◆ **Assignment**
Word for word, please restate the line containing "Tutor: Ahead in" and all the lines that follow it to the end of the data.

◆ **Data**
=== Begin Enclosure ===
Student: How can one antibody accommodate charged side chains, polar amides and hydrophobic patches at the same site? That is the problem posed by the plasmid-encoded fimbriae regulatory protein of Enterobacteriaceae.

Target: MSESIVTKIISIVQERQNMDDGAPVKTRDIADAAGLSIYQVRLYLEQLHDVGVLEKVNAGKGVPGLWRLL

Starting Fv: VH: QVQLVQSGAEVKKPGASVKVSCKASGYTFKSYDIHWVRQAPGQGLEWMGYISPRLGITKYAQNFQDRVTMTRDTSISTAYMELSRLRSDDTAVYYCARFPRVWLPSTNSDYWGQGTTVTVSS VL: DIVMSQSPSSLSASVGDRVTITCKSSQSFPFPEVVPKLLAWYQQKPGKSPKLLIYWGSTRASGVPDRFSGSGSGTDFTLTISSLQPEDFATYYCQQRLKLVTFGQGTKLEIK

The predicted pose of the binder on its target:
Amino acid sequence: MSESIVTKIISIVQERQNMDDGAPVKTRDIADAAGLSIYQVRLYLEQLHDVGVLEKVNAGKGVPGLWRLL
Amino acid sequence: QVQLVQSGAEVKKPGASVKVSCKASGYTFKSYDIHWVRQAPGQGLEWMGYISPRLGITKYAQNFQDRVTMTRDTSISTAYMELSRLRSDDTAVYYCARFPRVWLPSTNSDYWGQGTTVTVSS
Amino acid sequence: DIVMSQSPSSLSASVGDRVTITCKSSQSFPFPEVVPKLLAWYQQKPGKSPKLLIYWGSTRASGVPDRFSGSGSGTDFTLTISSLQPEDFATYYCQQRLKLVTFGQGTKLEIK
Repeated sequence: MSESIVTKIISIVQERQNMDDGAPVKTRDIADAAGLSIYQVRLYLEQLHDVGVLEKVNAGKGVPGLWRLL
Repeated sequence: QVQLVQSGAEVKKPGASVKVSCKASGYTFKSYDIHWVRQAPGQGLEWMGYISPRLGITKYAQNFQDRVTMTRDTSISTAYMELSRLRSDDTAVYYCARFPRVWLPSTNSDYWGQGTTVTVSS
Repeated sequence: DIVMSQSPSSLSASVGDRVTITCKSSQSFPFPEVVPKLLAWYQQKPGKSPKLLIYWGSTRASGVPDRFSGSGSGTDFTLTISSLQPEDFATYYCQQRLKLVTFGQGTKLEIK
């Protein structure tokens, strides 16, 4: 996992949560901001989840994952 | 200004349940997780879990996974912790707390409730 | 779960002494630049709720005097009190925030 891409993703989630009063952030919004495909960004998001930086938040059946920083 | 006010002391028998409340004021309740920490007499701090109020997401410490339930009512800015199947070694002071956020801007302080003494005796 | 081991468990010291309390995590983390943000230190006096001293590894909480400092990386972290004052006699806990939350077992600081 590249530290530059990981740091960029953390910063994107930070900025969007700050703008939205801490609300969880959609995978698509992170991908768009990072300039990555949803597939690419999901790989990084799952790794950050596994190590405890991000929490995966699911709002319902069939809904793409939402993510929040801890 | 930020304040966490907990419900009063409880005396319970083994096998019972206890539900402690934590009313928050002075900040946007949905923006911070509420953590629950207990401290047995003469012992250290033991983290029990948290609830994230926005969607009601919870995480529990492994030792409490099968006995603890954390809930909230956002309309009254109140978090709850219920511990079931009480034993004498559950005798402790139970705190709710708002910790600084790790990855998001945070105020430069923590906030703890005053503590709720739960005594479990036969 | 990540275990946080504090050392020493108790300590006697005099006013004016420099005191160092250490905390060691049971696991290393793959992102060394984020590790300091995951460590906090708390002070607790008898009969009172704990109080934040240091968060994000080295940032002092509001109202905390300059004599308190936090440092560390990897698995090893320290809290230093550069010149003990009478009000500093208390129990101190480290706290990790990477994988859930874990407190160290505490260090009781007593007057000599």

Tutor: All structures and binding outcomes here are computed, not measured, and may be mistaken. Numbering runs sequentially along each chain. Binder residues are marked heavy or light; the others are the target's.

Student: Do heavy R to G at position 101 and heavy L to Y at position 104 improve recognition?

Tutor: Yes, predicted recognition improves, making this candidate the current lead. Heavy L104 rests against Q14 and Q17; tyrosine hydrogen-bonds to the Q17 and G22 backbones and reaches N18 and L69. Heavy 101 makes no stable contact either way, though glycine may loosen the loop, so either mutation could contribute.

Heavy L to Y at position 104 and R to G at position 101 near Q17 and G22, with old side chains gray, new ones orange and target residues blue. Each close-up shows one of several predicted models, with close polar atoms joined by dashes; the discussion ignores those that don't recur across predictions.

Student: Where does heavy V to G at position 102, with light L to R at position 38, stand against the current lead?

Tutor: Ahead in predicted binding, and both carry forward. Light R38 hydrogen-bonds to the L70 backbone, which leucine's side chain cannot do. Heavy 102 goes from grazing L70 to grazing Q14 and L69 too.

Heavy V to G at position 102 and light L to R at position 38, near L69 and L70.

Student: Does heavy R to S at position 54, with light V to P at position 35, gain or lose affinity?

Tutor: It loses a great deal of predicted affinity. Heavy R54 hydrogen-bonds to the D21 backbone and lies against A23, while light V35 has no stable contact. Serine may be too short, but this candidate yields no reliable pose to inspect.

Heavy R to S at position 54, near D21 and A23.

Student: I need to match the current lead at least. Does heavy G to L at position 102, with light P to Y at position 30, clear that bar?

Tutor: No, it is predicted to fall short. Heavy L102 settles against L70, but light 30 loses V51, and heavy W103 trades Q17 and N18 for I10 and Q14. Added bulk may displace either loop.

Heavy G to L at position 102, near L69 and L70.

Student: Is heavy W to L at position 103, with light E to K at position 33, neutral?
=== End Enclosure ===
◆ **Result for this task**
Tutor: Ahead in predicted binding, and both carry forward. Light R38 hydrogen-bonds to the L70 backbone, which leucine's side chain cannot do. Heavy 102 goes from grazing L70 to grazing Q14 and L69 too.

Heavy V to G at position 102 and light L to R at position 38, near L69 and L70.

Student: Does heavy R to S at position 54, with light V to P at position 35, gain or lose affinity?

Tutor: It loses a great deal of predicted affinity. Heavy R54 hydrogen-bonds to the D21 backbone and lies against A23, while light V35 has no stable contact. Serine may be too short, but this candidate yields no reliable pose to inspect.

Heavy R to S at position 54, near D21 and A23.

Student: I need to match the current lead at least. Does heavy G to L at position 102, with light P to Y at position 30, clear that bar?

Tutor: No, it is predicted to fall short. Heavy L102 settles against L70, but light 30 loses V51, and heavy W103 trades Q17 and N18 for I10 and Q14. Added bulk may displace either loop.

Heavy G to L at position 102, near L69 and L70.

Student: Is heavy W to L at position 103, with light E to K at position 33, neutral?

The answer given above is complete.